Sonntag, 18. März 2012

Sie wollen uns doch nur helfen

„Zum gegenwärtigen Zeitpunkt der Weltgeschichte muss fast jede Nation zwischen alternativen Lebensformen wählen. Nur zu oft ist diese Wahl nicht frei. Die eine Lebensform gründet sich auf den Willen der Mehrheit und ist gekennzeichnet durch freie Institutionen, repräsentative Regierungsform, freie Wahlen, Garantien für die persönliche Freiheit von politischer Unterdrückung.
Die andere Lebensform gründet sich auf den Willen einer Minderheit, den diese der Mehrheit gewaltsam aufzwingt. Sie stützt sich auf Terror und Unterdrückung, auf die Zensur von Presse und Rundfunk, auf manipulierte Wahlen und auf den Entzug der persönlichen Freiheiten.

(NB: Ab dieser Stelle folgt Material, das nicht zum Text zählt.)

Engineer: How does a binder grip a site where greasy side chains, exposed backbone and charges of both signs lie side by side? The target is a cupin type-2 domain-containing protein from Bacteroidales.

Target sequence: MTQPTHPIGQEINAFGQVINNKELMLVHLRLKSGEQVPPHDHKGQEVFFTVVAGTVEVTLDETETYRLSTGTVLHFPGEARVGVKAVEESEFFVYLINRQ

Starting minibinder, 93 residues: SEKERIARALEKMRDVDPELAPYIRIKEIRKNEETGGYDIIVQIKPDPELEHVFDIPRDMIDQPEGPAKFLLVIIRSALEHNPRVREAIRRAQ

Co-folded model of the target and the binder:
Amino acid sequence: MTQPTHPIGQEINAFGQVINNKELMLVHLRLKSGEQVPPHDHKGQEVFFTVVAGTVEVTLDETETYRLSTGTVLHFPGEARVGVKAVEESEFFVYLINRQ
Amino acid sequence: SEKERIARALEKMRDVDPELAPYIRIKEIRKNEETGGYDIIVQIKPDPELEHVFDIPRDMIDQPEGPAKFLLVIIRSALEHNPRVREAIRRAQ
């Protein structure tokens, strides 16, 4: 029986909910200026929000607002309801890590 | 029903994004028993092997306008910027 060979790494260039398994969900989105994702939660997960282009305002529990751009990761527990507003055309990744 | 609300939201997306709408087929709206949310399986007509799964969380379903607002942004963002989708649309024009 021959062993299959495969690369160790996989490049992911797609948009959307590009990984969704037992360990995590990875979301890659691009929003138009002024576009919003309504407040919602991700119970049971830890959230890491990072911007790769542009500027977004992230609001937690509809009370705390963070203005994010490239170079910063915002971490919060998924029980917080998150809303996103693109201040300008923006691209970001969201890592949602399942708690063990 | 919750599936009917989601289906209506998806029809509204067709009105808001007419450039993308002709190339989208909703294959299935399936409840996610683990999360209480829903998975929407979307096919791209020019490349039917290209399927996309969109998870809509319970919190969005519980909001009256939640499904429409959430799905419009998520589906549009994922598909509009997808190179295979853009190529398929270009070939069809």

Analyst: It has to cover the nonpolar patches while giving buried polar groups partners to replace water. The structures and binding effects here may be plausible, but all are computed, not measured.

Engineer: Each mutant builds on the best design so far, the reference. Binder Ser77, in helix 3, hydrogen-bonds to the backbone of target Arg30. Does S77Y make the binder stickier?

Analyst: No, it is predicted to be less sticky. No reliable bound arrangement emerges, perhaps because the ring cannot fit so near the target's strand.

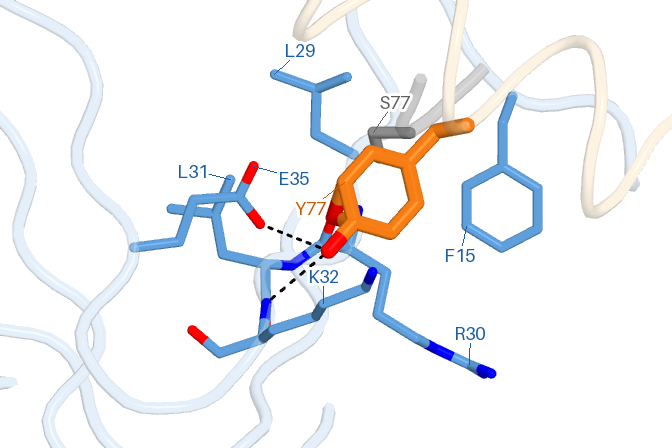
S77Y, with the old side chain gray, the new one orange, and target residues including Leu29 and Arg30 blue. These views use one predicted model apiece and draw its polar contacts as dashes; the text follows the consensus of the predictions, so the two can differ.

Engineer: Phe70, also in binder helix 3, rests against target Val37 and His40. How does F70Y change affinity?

Kommt uns das bekannt vor? Ist das nicht die Realität?

Es ist der Anfang der sog. „Truman-Doktrin“ und die stammt aus der Rede von US-Präsident Harry S. Truman am 12. März 1947 vor beiden Häusern des Kongresses. Nachlesen kann man das bei Wikipedia. Konnte Truman Hellsehen oder haben sich die Verantwortlichen strikt an seine Doktrin gehalten und alles dafür getan, dass der Mann recht behielt?

…und so geht es weiter:
Ich glaube, es muss die Politik der Vereinigten Staaten sein, freien Völkern beizustehen, die sich der angestrebten Unterwerfung durch bewaffnete Minderheiten oder durch äußeren Druck widersetzen. Ich glaube, wir müssen allen freien Völkern helfen, damit sie die Geschichte auf ihre Weise selbst bestimmen können. Unter einem solchen Beistand verstehe ich vor allem wirtschaftliche und finanzielle Hilfe, die Grundlage für wirtschaftliche Stabilität und geordnete politische Verhältnisse bildet. Die Welt ist nicht statisch und der status quo ist nicht heilig. Aber wir können keine Veränderungen des status quo erlauben, die durch Zwangsmethoden oder Tricks wie der politischen Infiltration unter Verletzung der Charta der Vereinten Nationen erfolgen. Wenn sie freien und unabhängigen Nationen helfen, ihre Freiheit zu bewahren, verwirklichen die Vereinigten Staaten die Prinzipien der Vereinten Nationen.“

Da haben wir es, Amerika will der ganzen Welt helfen. Ein Land, das genauso oder sogar noch mehr pleite ist wie Griechenland, opfert sich für die ganze Welt. Wenn das mal nicht lobenswert ist! Achse des Bösen, Kriege für Öl, Besetzung ganzer Länder wegen Rohstoffen, alles nur Ablenkung. Sie wollen uns und der ganzen Welt helfen!

weiter bei Wikipedia:
„Auch das US-amerikanische Engagement im Koreakrieg und der Marshallplan wurden mit den Argumenten der Truman-Doktrin begründet. Durch die Truman-Doktrin wurde der außenpolitische Aspekt der Monroe-Doktrin endgültig abgelöst. Sie bildet auch die Rechtfertigung für die Intervention der USA in innere Konflikte anderer Nationen, etwa im Griechischen Bürgerkrieg, Koreakrieg oder in Vietnam. Die „Eindämmung“ des kommunistischen Machtbereichs zugunsten der „Freien Welt“ seitens der USA billigt diesen faktisch die Rolle einer globalen Ordnungsmacht zu - im Gegensatz zur in der Zwischenkriegszeit herrschenden Politik des Isolationismus.
Dieser Anspruch der USA als globale Ordnungsmacht spielt auch nach dem Ende des Kalten Krieges im „Krieg gegen den Terror“ noch eine große Rolle.“

Leider ist es so, dass Helfer und Geholfene eine sehr unterschiedliche Ansicht von Hilfeleistung haben.
Der größte Teil der Welt benötigt zwar Hilfe in Form von Lebensmitteln und sauberem Trinkwasser, die USA gewähren das bei totaler Unterwerfung und Ausbeutung, verstehen darunter ihre Art von Demokratie.
Sie tun und reden so als wollen sie uns helfen, machen sich die Erde dabei aber Untertan und suchen nur ihren eigenen Vorteil ohne Rücksicht auf uns.
Was sie Globalisierung nennen ist in Wirklichkeit die Ausbeutung Vieler zum Nutzen Weniger.
Es ist eine Umverteilung von Macht und Geld von unten nach ganz oben mit Unterstützung der "sebsternannten Elite", die sich zwar dazuzählen aber niemals dazugehören werden.